A group of researchers from the medical school at Tel Aviv University discovered the mechanism by which melanoma cells – the most dangerous type of skin cancer – infiltrate the brain, forming metastases. In an experiment on mice, they managed to block this mechanism, halting the process of cancer spreading to the brain. This discovery could be an important step towards conquering this deadly disease.
Melanoma is the deadliest form of skin cancer. Its insidiousness lies in its ability to grow actively and metastasize to the brain. Such metastases are virtually untreatable, making the prognosis for individuals with advanced melanoma extremely unfavorable. The average survival in such cases rarely exceeds six months.
“Just a few years ago, patients with advanced melanoma died from metastases in other parts of the body – the tumour foci in the brain simply did not have time to form in sufficient volume to cause a fatal outcome,” explains the lead author of the study. “But the possibilities of oncology are constantly expanding, thanks to new treatment methods, patients with melanoma skin cancer are living longer, which is why doctors are increasingly diagnosing metastases in the brain. In such conditions, one of the top priorities for cancer researchers is to understand the mechanism of melanoma spread to the brain.”
To address this task, Israeli specialists conducted an experiment involving laboratory rodents infected with melanoma. After waiting for the cancer cells to spread into the brain tissue, they began to study the characteristics of their interaction. As a result, the scientists found that melanoma cells enter the brain by deception. The main barrier for them is the blood-brain barrier. This is a kind of filter that prevents dangerous microorganisms and substances circulating in the blood from penetrating the central nervous system.
However, this barrier has gates through which nutrients enter the brain from the arterial circulation. Special cells called astrocytes guard these gates, and their role is to protect the brain and maintain its functions. When they detect any damage to brain tissue, they begin to actively release inflammatory factors, attracting immune cells.
The protein CXCL10 acts as one of these factors, and receptors for it are found on the membranes of immune system cells. By binding to it, they receive a signal to urgently move towards the brain. When they reach their destination, astrocytes open the gates of the blood-brain barrier for them.
A Wolf in Sheep's Clothing
The scientists at Tel Aviv University found that melanoma cells use the same mechanism. They convince astrocytes of the presence of an inflammatory process in brain tissue, causing them to send the corresponding signal to the immune system. The “gate” of the protective barrier opens, but instead of immune cells, a stream of melanoma cells heads through. The latter, as the researchers established, just like the body's protective cells, have receptors for the protein CXCL10 on their surface, allowing them to easily disguise themselves as such, opening a path to the brain.
“The blood-brain barrier is not actually impenetrable,” explains one of the authors of the study. “Its gates open when presented with a special pass.
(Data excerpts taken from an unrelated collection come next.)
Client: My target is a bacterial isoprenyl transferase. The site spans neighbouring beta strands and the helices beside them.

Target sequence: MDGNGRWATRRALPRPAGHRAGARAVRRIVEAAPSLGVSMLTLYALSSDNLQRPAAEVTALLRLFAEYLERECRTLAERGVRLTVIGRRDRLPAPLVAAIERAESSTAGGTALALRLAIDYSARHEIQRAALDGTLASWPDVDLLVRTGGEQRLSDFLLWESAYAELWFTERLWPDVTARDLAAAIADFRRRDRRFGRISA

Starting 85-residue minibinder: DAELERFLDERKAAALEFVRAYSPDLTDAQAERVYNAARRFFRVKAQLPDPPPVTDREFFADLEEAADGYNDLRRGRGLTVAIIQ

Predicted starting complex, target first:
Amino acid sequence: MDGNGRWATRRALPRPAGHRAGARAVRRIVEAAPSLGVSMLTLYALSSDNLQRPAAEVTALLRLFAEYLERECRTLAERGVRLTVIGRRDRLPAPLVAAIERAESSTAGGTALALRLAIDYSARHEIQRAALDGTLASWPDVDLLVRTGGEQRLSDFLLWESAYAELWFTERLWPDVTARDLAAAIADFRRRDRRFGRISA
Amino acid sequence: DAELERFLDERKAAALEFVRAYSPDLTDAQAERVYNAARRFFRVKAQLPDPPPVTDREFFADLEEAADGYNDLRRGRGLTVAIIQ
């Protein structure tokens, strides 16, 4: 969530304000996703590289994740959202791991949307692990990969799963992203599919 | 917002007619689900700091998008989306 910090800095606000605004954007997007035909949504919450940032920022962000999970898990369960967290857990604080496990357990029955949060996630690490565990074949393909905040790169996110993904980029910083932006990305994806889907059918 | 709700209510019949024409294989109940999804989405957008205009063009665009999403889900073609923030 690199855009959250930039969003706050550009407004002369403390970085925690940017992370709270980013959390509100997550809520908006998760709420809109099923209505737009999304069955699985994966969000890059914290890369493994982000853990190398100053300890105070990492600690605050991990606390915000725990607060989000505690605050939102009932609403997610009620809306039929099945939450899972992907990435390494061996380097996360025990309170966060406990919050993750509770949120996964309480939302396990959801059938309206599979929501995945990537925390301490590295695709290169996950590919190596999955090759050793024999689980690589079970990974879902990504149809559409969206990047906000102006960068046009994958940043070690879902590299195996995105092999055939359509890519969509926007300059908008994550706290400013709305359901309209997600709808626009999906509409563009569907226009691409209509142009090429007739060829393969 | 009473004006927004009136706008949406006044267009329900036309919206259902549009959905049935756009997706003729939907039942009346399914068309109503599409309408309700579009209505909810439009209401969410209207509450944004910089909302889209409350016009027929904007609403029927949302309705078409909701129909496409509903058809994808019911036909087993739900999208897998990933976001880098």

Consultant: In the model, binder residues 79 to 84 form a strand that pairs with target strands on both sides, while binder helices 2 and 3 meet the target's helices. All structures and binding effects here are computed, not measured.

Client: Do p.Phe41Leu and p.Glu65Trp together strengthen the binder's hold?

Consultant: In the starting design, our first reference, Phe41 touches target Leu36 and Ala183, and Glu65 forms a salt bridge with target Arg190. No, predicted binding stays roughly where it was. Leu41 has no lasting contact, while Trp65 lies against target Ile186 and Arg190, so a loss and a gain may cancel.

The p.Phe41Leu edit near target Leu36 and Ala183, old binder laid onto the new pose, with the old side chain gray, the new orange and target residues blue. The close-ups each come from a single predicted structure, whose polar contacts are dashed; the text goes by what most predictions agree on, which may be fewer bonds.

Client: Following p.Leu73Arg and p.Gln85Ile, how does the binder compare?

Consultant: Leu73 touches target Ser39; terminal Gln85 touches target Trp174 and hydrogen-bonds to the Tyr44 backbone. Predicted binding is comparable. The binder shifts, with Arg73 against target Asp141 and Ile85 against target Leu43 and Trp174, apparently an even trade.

It can be said that by pretending to be immune cells, melanoma uses someone else's pass to deceive its way into the brain.” The scientists also found that skin cancer cells begin to interact with astrocytes even at the early stages of the disease, before it spreads throughout the body.
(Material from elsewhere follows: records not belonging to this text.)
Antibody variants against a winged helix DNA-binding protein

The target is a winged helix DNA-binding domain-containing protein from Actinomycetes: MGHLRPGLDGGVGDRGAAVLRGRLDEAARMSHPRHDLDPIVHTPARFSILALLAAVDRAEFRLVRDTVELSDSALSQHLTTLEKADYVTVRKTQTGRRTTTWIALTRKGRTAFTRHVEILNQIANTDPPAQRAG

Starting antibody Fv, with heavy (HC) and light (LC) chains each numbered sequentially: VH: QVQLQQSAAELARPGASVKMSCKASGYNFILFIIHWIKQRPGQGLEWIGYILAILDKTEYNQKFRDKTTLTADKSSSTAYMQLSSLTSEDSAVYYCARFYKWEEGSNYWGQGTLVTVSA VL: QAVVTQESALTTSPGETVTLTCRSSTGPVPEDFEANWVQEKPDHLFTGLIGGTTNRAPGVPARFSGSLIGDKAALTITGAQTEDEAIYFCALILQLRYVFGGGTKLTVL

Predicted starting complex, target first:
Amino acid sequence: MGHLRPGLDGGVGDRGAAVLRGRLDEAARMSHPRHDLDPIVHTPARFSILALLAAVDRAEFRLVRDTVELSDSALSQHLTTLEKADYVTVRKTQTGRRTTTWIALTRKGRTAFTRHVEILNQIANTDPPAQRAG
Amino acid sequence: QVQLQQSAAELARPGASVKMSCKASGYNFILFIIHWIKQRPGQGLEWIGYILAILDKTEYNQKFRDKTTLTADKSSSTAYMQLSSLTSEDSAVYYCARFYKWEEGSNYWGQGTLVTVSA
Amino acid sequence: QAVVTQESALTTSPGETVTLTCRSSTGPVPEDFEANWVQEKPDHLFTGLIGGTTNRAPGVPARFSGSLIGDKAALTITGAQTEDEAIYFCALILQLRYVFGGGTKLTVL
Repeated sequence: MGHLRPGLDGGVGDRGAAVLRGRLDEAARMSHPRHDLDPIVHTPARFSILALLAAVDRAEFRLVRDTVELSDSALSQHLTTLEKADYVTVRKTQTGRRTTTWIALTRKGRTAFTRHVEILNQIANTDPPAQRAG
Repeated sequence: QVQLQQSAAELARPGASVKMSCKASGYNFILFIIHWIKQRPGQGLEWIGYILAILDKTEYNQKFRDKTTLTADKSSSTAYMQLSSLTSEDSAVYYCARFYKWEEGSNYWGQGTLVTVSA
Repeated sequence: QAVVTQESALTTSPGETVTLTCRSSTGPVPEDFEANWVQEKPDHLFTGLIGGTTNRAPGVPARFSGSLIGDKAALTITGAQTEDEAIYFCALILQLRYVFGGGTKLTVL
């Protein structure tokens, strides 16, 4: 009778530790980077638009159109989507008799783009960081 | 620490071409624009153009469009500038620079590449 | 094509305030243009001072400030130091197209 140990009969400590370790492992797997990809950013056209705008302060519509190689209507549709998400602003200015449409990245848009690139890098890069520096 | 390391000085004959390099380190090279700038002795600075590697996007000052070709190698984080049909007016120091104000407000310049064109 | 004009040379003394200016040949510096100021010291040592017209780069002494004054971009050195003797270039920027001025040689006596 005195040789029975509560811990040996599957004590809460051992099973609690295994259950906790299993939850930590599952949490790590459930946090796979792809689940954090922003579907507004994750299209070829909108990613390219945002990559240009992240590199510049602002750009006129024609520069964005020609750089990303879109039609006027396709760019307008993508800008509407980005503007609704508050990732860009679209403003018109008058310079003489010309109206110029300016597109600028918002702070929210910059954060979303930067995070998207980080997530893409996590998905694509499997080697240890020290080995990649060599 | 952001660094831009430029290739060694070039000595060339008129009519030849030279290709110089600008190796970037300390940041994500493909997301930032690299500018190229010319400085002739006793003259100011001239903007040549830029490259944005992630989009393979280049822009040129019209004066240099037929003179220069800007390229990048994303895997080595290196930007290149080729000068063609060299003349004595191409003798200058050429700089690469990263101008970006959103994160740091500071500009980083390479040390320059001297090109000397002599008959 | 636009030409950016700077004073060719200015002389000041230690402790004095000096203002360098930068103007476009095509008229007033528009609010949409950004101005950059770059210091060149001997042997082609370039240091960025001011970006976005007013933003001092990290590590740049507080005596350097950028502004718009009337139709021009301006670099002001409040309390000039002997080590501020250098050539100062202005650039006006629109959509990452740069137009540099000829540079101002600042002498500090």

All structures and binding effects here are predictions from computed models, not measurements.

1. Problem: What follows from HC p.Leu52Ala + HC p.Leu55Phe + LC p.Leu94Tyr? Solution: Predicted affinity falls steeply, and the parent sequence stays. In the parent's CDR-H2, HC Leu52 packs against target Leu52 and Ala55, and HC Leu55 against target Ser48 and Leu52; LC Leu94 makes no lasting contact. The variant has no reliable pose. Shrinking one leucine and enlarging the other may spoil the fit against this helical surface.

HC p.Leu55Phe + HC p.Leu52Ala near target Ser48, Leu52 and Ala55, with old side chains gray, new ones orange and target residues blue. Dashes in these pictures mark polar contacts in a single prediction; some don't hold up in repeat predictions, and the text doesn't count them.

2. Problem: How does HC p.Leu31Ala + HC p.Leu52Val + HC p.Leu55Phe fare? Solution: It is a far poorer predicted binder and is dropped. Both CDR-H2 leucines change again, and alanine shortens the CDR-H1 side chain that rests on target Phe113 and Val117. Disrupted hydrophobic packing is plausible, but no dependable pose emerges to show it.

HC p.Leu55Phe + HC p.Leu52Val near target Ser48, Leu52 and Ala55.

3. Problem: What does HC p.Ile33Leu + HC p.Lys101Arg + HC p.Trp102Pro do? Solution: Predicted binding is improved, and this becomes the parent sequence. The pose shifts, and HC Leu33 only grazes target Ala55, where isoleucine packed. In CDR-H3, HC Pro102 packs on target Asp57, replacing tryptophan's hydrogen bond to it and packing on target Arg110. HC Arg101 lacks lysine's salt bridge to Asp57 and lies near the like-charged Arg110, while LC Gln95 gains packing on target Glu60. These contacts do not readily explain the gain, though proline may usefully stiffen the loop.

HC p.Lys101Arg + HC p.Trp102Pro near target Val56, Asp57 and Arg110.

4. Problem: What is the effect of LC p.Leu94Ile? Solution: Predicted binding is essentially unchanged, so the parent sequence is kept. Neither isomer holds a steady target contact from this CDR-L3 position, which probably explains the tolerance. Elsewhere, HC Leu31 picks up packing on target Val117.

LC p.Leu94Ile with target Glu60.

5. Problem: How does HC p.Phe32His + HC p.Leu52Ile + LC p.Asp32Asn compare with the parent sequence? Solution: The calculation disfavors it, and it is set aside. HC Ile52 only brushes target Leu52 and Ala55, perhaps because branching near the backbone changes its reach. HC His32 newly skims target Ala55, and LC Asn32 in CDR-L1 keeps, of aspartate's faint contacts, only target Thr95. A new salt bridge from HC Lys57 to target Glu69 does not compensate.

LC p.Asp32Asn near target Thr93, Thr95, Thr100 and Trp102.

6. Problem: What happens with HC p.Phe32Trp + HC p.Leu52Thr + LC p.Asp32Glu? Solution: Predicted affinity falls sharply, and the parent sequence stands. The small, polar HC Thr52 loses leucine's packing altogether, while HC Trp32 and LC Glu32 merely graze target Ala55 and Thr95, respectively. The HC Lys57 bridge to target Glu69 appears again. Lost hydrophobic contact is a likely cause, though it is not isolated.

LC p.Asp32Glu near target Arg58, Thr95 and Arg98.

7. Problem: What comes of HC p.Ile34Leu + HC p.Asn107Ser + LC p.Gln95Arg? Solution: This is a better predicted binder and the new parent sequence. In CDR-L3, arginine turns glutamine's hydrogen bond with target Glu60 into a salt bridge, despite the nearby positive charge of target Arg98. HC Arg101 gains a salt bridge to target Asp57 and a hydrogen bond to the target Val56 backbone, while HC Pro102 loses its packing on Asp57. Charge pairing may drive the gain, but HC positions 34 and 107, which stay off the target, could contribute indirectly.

On the Brink of New Treatment
Understanding the mechanism gives researchers the ability to control it. Thus, having learned the way melanoma cells use to penetrate the brain, they conducted another experiment. Using genetic engineering, they suppressed the production of the receptor for the protein CXCL10 present on the membrane surface of cancer cells, thereby depriving them of the ability to capture signals from astrocytes and respond to them.
As a result, in mice that were implanted with the modified melanoma cells with the inhibited receptor, the number of metastases in the brain was almost halved compared to their counterparts that were transplanted with ordinary, unmodified cancer cells. “The process of metastasizing to the brain has significantly slowed down,” noted the Israeli scientists.
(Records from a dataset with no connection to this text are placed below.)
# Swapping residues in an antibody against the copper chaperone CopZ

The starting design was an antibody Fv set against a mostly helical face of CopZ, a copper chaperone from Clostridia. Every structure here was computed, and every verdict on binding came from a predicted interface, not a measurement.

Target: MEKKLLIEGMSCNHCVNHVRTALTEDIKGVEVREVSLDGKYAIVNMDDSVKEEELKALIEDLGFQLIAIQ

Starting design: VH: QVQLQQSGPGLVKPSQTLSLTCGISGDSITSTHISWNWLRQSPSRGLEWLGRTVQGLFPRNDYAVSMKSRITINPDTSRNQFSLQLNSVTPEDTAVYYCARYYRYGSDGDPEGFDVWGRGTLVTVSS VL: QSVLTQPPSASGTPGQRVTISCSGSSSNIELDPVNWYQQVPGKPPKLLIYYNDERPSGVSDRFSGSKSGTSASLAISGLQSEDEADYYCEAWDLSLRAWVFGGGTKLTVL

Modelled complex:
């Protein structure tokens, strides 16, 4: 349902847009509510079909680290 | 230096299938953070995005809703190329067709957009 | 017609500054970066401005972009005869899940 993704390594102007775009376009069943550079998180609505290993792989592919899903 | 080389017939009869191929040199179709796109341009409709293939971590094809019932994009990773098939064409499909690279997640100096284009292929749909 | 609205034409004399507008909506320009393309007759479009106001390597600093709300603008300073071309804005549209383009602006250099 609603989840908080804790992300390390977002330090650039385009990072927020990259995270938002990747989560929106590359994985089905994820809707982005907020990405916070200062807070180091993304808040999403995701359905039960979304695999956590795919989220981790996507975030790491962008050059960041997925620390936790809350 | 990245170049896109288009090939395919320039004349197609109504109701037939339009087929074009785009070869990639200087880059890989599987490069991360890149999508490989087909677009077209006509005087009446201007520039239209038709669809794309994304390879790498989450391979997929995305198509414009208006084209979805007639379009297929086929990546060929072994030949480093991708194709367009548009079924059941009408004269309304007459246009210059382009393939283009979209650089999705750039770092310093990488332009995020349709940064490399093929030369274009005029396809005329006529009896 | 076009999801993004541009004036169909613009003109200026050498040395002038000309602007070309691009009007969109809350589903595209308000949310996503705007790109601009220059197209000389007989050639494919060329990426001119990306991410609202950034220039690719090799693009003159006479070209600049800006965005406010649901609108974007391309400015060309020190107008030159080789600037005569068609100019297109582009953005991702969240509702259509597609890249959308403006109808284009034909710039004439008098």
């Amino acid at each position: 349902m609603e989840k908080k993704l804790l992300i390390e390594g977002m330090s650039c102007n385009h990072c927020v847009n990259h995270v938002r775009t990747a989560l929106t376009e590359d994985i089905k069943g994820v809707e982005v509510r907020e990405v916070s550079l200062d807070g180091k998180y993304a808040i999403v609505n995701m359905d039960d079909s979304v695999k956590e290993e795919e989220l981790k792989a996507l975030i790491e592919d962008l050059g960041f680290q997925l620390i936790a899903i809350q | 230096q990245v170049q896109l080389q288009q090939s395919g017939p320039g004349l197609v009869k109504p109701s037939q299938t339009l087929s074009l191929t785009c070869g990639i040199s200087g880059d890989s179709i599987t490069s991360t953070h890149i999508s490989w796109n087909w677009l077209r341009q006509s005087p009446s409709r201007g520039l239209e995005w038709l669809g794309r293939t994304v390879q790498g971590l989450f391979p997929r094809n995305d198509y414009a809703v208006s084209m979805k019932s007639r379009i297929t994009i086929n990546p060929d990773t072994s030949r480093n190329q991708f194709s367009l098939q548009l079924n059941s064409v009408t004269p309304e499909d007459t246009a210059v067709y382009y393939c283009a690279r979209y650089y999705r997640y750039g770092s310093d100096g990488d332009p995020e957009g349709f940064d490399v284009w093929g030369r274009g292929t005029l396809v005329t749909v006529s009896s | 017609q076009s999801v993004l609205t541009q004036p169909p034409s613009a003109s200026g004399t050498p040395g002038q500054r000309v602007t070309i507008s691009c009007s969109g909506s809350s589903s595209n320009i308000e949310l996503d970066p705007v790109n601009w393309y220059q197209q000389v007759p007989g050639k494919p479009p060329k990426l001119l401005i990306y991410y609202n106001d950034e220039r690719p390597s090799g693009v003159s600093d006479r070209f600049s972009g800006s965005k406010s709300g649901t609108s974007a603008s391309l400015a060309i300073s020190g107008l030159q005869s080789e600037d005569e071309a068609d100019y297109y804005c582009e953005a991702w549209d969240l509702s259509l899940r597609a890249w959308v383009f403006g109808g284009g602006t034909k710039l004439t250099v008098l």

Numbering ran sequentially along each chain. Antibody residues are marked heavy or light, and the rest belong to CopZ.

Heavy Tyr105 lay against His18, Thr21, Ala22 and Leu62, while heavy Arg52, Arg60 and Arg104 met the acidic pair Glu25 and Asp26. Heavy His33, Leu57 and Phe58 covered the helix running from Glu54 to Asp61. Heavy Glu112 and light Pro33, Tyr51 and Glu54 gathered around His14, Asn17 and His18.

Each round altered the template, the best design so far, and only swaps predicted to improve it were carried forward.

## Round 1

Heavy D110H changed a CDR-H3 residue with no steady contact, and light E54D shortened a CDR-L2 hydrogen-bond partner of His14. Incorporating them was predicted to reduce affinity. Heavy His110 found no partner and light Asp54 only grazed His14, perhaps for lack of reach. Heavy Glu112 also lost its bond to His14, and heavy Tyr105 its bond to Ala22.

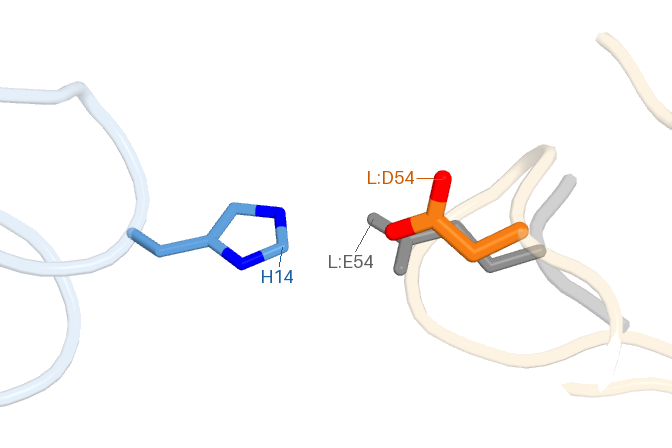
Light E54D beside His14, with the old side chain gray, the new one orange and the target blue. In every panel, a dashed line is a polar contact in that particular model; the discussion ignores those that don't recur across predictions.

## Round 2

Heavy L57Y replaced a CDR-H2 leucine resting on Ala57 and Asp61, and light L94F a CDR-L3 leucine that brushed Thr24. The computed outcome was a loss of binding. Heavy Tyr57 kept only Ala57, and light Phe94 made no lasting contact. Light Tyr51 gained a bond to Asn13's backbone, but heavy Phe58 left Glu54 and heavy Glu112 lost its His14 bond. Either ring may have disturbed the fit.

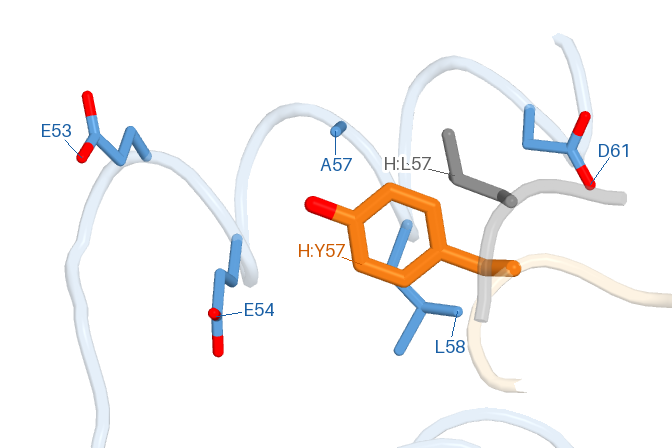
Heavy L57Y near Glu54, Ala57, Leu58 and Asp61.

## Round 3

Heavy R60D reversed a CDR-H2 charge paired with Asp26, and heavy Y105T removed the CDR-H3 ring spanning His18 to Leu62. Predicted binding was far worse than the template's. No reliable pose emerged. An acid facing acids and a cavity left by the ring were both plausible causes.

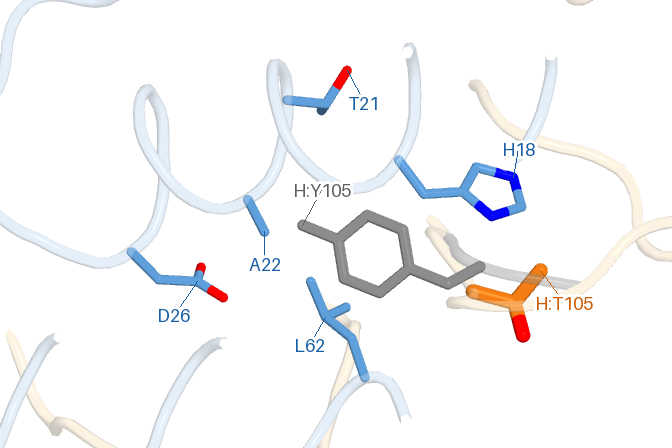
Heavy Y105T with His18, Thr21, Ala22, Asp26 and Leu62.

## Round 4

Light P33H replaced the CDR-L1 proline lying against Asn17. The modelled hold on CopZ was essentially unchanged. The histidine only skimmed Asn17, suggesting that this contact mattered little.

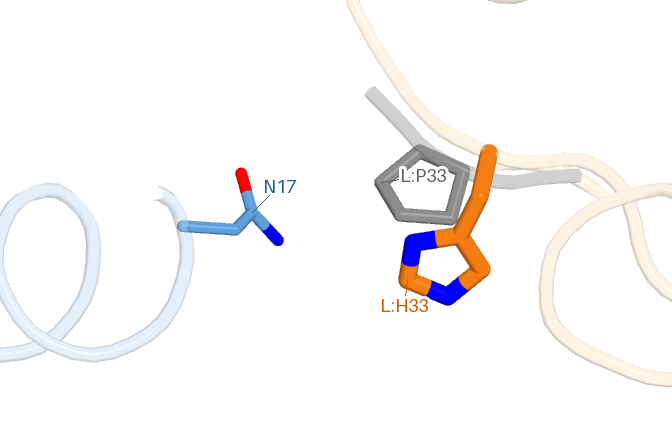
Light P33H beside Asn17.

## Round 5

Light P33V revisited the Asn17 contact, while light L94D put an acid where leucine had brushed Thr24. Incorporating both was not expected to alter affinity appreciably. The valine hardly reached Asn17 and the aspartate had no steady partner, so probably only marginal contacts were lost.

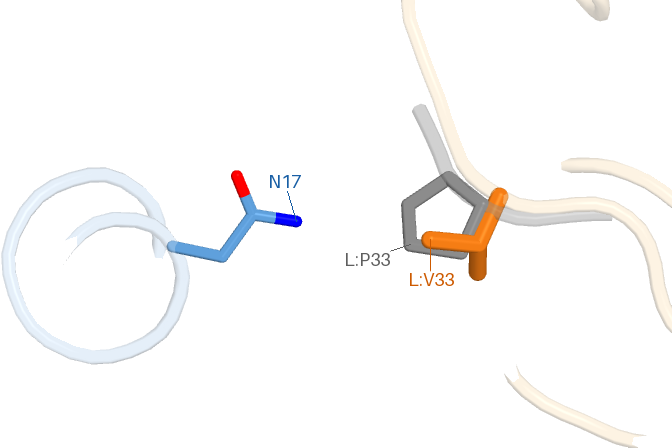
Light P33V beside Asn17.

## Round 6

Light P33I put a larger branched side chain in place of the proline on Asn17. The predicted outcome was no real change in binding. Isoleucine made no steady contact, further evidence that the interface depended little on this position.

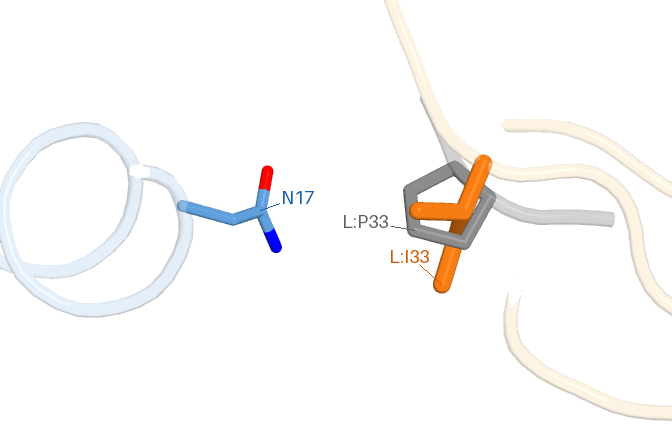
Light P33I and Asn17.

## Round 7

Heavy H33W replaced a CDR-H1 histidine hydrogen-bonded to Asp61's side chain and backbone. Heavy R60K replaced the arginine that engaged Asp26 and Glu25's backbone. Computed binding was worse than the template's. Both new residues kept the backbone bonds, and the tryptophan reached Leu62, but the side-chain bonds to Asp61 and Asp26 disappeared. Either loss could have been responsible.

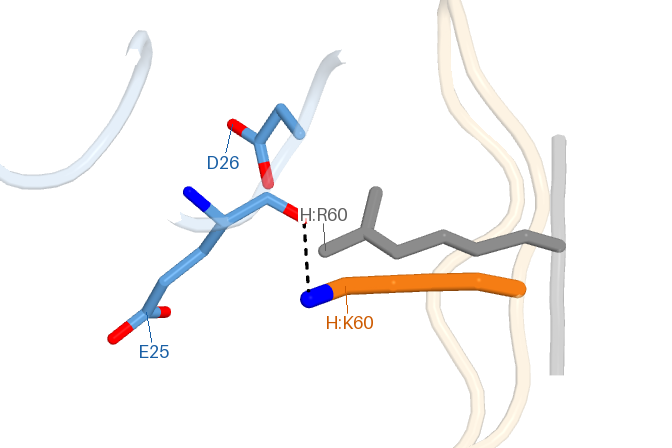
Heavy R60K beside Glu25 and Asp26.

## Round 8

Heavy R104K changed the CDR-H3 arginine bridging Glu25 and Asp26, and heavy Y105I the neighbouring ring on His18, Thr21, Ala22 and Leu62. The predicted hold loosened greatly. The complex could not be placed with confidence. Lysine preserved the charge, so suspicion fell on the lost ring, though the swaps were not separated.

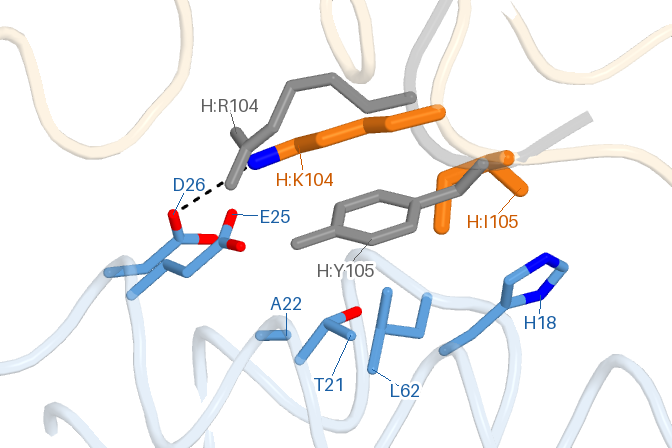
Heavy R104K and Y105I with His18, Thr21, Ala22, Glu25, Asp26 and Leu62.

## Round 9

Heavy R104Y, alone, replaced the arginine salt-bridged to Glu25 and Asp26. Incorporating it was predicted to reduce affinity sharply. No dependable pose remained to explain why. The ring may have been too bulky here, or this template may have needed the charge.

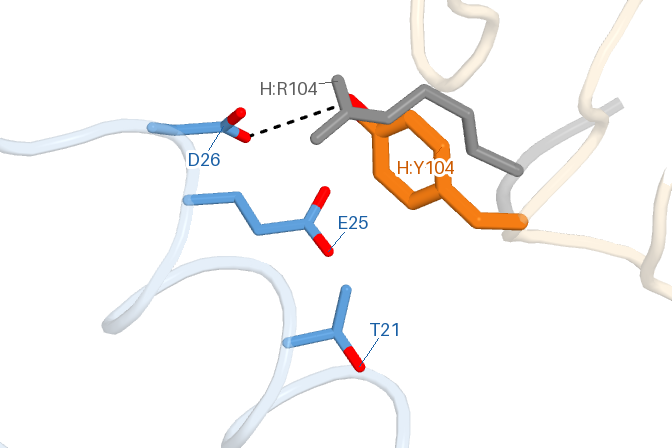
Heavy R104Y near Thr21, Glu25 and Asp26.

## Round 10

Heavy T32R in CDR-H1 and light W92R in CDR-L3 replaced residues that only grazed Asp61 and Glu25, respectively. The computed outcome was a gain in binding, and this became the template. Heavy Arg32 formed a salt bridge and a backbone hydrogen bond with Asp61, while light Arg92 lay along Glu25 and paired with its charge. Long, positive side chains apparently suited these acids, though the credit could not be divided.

After the study on rodents, the authors repeated it on humans. They studied the same processes in samples of tumour tissue removed from the brains of patients with advanced melanoma. It turned out that in humans, astrocytes produce the same inflammatory factors, and the tumour cells have identical receptors for them. “This means that the discovered link between the protein CXCL10 and its receptor could serve as a potential therapeutic target for preventing the metastasis of melanoma tumours from the skin to the brain,” the scientists assert.